The party in my current campaign met like this
>Arrive in a new city
>hear of a grand game type event being held
>exact nature of the game is kept secret even to contestants, but it is said to be dangerous and have a grand prize for the winners
>players sign up, some for money, some for glory
>"random" selection happens and they all end up in a team together
>turns out to be a battle royale type event, last team standing wins
>now have to work together to survive the game
It was a bit silly but we had fun

You all meet in a Bathhouse.

You meet him at the Opium den.

> 1. Someone reasonably refusing you something is not an excuse for a murder rampage.

Look at that chink's face lmao

One I always wanted to dry (as DM):
> "Player 1, you wake up somewhere so dark you can't see a thing. First thing you notice is that you are feeling VERY cold, and that you are naked."
> Player 1 moves around the place, trying to figure out what happened. Eventually, he touch something that seems like a corpse.
> "Player 2, you wake up with someone touch your "
> Fast forward, all the players wake up in the same place, all feeling cold and being naked.
> Everyone is actually now an undead.
> When all of them get up, someone come in. The NPC is also an undead, and explain that all of them had died in different situations, but their corpses were found and resurrected by this awesome princess.
> Princess is a spirit that lives in a haunted castle, the only other sentient undead servant (besides the PCs) is the guy who greeted them.
> Players start to do quest for the princess, she's a very nice leader.
> Eventually find out she was actually the one that killed each one of them.
> But she she actually did it because she felt lonely, and needed extra help to save her from people that want to destroy her spirit merely because she an undead spirit.
> Explain that their undead lives are connected to her, if someone destroy her spirit, she dies.

From that, players can either keep working for her, just say "fuck you" and leave, try to destroy her (which is sort of suicidal), or perhaps even try to find a way to get free of the bound with her.

I think this is interesting, because its a bit more original than just "you wake up in a prison" (even though is the same idea, basically), and also might fuck up with clerics and paladins if there's any in the group (because now they are undead and have mixed feelings about everything).

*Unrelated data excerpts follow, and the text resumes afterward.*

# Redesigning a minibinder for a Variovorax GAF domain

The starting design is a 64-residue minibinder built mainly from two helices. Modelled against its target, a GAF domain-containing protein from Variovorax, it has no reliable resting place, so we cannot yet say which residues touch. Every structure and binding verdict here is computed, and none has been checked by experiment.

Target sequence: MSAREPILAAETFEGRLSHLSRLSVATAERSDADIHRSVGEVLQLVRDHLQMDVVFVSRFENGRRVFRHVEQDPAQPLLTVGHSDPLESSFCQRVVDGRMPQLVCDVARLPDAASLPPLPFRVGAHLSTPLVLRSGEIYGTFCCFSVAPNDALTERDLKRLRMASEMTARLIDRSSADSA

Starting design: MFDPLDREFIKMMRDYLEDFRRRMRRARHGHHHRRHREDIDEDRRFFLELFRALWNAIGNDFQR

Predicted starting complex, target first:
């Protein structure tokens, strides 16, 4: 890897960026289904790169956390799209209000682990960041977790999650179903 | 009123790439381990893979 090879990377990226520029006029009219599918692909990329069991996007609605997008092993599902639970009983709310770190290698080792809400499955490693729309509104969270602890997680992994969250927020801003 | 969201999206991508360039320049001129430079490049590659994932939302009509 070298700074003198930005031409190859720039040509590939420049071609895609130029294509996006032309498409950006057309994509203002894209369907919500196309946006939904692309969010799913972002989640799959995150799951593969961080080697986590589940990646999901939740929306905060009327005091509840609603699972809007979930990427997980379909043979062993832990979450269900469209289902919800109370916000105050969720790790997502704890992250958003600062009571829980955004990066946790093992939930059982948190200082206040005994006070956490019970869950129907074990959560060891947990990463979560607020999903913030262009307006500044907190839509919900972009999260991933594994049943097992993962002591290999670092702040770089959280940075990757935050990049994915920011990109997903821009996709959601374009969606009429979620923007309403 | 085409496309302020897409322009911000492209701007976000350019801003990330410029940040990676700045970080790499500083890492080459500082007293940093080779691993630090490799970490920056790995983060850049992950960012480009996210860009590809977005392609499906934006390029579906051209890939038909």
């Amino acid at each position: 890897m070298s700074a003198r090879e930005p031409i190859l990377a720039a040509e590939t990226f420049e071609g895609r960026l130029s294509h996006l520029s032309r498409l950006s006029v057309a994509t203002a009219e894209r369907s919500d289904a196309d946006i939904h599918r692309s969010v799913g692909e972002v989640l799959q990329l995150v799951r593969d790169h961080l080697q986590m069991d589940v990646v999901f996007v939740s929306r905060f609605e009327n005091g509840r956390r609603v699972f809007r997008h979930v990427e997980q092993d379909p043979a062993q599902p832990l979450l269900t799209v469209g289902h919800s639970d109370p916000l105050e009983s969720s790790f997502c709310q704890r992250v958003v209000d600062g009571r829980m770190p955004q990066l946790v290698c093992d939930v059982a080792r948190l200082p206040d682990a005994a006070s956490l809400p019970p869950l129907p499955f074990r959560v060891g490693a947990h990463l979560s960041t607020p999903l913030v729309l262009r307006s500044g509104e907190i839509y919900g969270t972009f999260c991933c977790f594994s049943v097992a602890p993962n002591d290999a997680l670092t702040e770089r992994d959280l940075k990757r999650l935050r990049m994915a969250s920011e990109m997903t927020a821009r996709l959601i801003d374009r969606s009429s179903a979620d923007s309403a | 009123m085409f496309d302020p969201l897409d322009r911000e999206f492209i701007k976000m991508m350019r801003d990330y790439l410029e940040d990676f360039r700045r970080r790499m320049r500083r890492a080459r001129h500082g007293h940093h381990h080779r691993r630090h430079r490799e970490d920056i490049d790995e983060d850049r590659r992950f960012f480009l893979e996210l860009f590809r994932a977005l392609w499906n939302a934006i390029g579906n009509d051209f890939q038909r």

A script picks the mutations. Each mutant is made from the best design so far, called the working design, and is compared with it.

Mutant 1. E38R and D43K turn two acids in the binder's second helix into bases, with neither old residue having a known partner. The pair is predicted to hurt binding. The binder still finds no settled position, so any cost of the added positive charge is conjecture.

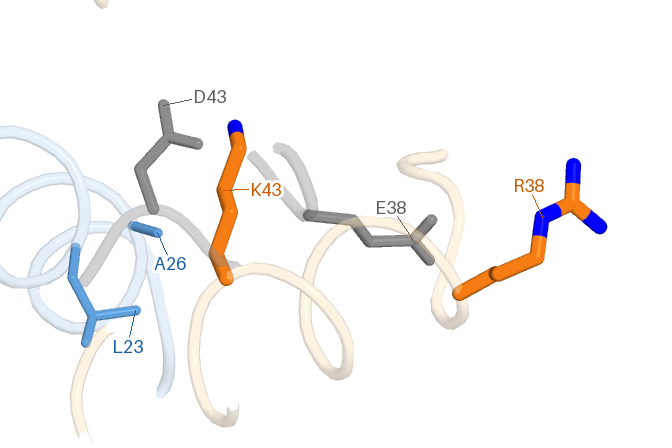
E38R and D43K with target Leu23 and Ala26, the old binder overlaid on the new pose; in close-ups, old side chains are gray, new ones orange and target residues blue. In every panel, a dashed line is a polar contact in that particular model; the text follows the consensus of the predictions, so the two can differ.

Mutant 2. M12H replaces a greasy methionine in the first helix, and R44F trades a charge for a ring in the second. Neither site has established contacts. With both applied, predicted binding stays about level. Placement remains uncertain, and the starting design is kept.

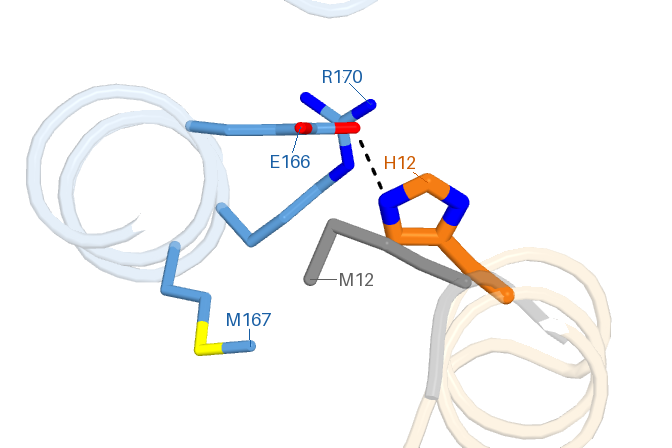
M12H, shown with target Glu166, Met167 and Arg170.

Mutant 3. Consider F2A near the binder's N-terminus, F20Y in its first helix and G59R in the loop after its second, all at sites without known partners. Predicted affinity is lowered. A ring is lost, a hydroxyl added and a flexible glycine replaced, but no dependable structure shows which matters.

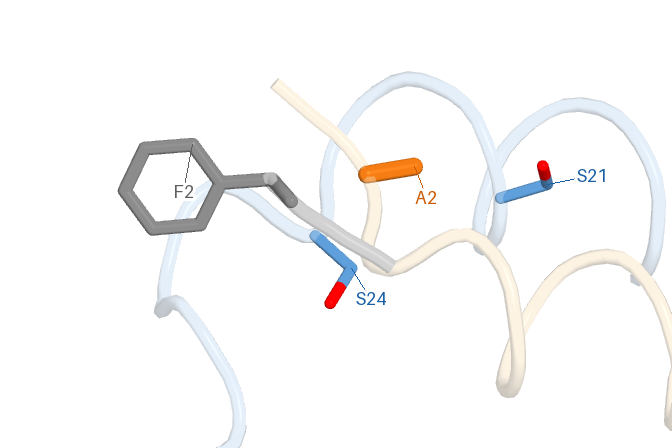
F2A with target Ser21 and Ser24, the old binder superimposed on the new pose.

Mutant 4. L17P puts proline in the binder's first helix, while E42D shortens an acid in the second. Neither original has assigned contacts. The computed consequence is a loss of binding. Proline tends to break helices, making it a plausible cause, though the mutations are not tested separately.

>You all meet in an outhouse.

> if someone destroy her spirit, THEY die.
shit i'm bad at writing

>Plot twist: she's lying

I had them meeting on a ship on route to the campaign setting. The ship was then attacked by pirates.

That sorta reminds me I once started a campain where the entire party woke up in a swamp after being abducted cultists as an ill thought out sacrifice for some froggy kinda people.

>2. You can't murder someone just because "Uh i guess his shirt is kinda bad taste ?"

The party meets standing in the remains of their mutual friend, john tavern. Their job is now to find and avenge tavern.

>>The home team just won the Superbowl. You're trying to get home, but the riots have already started
That was actually the start of one of mine. Ended with us all joining in and finding out half the riot was made out of zombies.

I do this, and I also usually add some sort of pre-existing goals or authority figures ordering the PCs around until they gain enough reputation and knowledge to start making decisions. Like if the group is part of a guild, they might have standing instructions to accomplish XYZ as an intro quest. It lets me start things off super simple without a lore dump.

>12 angry PCs
>"when does the adventure start? This is stupid let's just call him guilty"

That's got some potential, actually.

Storytime?

Tfw an opium fiend shits himself before he dies

You all met in a tavern.

Like you should. You fucking work in this place, remember mister "my debt list is too long to be swallowed up by the Tarrasque" and miss "oh, this is gonna be such a great plan to get incriminating details on the baron"?
Better not screw it up AGAIN. And bard, that dwarf merchant is feeling up your ass again, what do you do?

Shoulda gone with
> The PCs meet while eating dragon meat

The standard in-universe meeting is at a tavern they arranged to meet at after completing their apprenticeships in 4 different fields chosen so they could go adventuring together in adulthood.